PENGARUH STRESOR RASA SAKIT TERHADAP JUMLAH LEUKOSIT DARAH TEPI TIKUS YANG DIPAPAR Staphylococcus aureus
Abstract
Stres yang ditimbulkan oleh stresor baik fisik maupun psikis sering dijumpai
di masyarakat dan merupakan suatu masalah yang dapat menimbulkan dampak atau
perubahan pada seluruh organ tubuh khususnya pada sistem imunitas tubuh yang
terdiri dari leukosit. Tujuan dari penelitian ini adalah untuk mengetahui pengaruh
stresor rasa sakit berupa renjatan listrik terhadap jumlah leukosit darah tepi tikus yang
dipapar Staphylococcus aureus. Penelitian ini bermanfaat untuk memberikan
informasi ilmiah dan sebagai bahan pertimbangan untuk menangani pasien dalam
kondisi stres khususnya pada bidang kedokteran gigi.
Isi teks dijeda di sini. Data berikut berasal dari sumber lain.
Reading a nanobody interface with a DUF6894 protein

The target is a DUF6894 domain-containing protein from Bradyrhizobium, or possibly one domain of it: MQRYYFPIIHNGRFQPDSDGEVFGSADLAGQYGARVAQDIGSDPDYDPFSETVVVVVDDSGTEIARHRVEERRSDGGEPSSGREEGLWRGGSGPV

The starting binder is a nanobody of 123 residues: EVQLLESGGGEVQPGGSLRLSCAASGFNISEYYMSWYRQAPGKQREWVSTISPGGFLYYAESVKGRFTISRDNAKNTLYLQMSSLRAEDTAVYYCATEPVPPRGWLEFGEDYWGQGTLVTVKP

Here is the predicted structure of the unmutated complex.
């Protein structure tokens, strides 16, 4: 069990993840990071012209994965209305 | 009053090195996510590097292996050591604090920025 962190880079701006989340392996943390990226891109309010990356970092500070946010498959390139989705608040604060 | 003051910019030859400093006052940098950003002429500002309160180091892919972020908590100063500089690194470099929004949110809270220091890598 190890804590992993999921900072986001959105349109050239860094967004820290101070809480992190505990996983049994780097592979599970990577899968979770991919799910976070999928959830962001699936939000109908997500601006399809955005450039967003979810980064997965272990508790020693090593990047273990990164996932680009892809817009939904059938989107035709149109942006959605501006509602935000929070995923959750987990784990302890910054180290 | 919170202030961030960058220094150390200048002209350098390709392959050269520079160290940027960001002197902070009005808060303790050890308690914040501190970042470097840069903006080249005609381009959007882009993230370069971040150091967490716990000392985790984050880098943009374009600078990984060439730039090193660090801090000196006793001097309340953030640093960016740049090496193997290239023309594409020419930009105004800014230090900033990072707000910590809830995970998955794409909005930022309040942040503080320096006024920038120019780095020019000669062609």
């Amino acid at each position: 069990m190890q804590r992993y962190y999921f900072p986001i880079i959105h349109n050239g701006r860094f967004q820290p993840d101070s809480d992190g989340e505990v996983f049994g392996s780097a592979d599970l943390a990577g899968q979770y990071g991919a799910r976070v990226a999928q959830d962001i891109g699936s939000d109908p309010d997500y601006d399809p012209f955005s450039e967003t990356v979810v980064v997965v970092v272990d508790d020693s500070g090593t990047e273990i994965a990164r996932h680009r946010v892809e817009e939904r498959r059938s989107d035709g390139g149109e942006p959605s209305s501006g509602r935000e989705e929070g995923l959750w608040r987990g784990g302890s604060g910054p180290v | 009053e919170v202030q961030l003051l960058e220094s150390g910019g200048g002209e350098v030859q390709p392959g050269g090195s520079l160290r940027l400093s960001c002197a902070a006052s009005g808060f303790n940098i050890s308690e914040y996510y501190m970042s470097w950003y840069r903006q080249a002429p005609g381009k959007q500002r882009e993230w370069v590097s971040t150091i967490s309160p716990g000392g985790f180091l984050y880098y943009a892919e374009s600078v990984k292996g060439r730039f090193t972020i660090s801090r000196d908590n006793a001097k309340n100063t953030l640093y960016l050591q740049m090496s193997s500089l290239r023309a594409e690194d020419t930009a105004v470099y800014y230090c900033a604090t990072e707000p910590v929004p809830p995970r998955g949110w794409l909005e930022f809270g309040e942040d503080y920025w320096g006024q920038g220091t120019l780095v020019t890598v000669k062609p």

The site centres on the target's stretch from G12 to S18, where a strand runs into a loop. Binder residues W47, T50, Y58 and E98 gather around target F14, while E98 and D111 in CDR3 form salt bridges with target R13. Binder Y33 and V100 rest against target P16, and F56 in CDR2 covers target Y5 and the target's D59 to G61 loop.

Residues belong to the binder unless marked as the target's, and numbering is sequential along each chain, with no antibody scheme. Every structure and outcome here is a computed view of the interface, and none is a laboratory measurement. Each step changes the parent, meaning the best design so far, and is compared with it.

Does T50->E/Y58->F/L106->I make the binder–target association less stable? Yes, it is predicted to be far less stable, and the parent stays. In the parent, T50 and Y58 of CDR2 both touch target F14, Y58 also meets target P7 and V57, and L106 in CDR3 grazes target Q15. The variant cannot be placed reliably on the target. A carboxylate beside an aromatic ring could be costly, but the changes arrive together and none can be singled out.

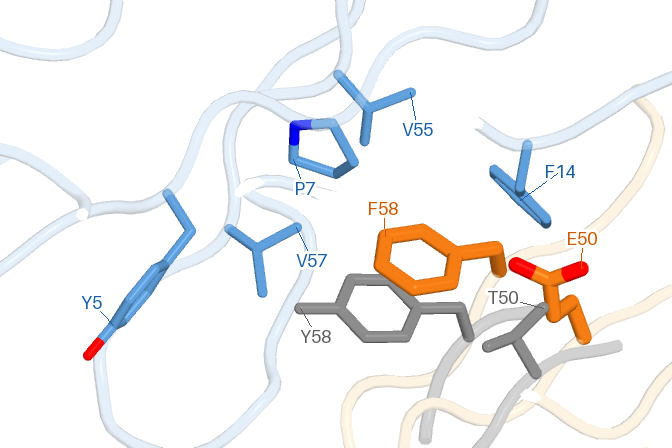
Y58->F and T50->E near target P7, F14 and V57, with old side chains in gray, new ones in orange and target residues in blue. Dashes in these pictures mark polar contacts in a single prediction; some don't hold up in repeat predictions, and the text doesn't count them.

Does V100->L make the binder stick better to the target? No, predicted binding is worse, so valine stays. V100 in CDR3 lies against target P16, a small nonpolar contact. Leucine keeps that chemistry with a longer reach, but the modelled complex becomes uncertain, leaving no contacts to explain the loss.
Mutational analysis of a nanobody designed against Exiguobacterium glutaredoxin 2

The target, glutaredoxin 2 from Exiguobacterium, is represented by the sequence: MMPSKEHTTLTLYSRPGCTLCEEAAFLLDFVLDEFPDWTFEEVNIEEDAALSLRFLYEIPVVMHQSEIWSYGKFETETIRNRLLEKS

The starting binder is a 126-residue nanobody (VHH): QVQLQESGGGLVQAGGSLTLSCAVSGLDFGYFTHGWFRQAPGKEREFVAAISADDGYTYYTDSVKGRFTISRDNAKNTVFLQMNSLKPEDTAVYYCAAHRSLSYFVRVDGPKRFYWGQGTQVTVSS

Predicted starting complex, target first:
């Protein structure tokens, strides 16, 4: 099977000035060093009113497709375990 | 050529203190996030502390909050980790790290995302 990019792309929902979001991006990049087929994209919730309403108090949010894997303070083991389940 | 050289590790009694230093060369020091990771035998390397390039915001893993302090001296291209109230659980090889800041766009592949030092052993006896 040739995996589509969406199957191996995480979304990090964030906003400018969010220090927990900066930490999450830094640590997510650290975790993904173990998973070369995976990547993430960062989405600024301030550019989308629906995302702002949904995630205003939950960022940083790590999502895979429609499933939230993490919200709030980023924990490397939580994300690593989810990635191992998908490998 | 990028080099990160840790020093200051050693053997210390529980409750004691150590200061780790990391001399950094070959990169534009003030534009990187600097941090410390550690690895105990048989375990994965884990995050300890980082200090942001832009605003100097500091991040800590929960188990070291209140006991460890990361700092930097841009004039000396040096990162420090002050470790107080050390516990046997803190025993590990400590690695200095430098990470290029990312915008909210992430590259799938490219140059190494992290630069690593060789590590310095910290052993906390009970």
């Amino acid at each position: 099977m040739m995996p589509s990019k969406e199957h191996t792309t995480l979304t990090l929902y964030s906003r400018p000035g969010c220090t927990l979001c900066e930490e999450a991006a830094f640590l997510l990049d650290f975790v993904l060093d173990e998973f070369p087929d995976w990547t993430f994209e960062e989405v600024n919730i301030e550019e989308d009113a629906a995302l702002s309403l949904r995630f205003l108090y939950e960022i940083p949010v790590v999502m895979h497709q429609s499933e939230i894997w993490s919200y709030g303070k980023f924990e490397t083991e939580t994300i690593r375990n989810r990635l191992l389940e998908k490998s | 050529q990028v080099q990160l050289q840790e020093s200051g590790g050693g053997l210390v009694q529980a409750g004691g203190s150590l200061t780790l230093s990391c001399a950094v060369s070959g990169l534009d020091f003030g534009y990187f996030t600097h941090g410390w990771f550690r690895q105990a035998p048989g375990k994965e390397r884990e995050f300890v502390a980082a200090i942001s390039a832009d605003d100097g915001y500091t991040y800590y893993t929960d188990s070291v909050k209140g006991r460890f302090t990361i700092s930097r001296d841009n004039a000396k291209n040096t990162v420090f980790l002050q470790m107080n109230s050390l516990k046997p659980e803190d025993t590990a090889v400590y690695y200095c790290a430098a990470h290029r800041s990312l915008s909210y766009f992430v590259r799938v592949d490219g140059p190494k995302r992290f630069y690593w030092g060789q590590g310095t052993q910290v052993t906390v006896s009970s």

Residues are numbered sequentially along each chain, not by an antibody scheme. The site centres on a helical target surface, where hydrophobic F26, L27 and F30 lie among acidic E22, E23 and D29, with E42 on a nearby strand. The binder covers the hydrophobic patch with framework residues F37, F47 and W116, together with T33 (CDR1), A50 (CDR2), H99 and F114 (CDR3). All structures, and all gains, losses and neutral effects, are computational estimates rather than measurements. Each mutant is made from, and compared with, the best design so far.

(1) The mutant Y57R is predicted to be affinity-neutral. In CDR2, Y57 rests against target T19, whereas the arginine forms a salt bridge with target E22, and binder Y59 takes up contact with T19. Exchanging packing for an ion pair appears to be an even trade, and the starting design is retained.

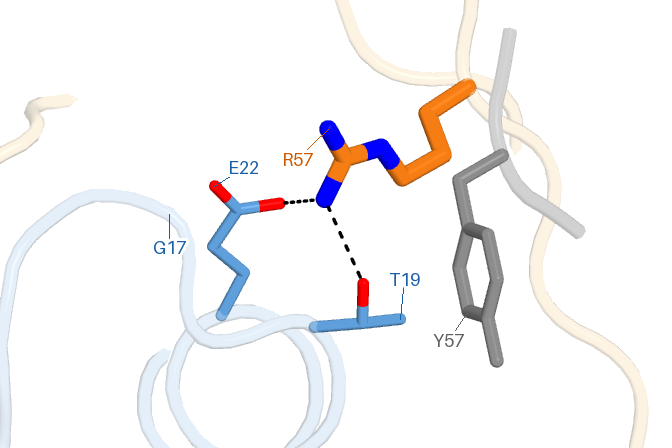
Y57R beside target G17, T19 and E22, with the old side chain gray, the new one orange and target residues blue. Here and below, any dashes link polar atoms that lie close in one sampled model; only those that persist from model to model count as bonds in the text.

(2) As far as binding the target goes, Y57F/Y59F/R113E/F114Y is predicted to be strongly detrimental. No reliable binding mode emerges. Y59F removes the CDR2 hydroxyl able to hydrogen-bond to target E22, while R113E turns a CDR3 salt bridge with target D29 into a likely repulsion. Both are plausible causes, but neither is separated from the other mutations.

Penelitian ini menggunakan metode eksperimental laboratories. Sampel
ditentukan 8 ekor tikus wistar jantan perkelompok yang dibagi menjadi 3 kelompok
yang diadaptasikan terlebih dahulu selama 1 minggu di kandang perlakuan.
Kelompok A adalah kelompok kontrol, pada kelompok perlakuan 1 (B) tikus
dipapar bakteri S. aureus sebanyak 0,9 cc/ 100 gr BB tikus secara intra peritoneal
pada hari ke 6,7 dan 8 sedangkan kelompok perlakuan 2 (C ) adalah tikus yang diberi
stresor renjatan listrik mulai hari ke-1 dan dipapar S. aureus pada hari ke 6,7 dan 8.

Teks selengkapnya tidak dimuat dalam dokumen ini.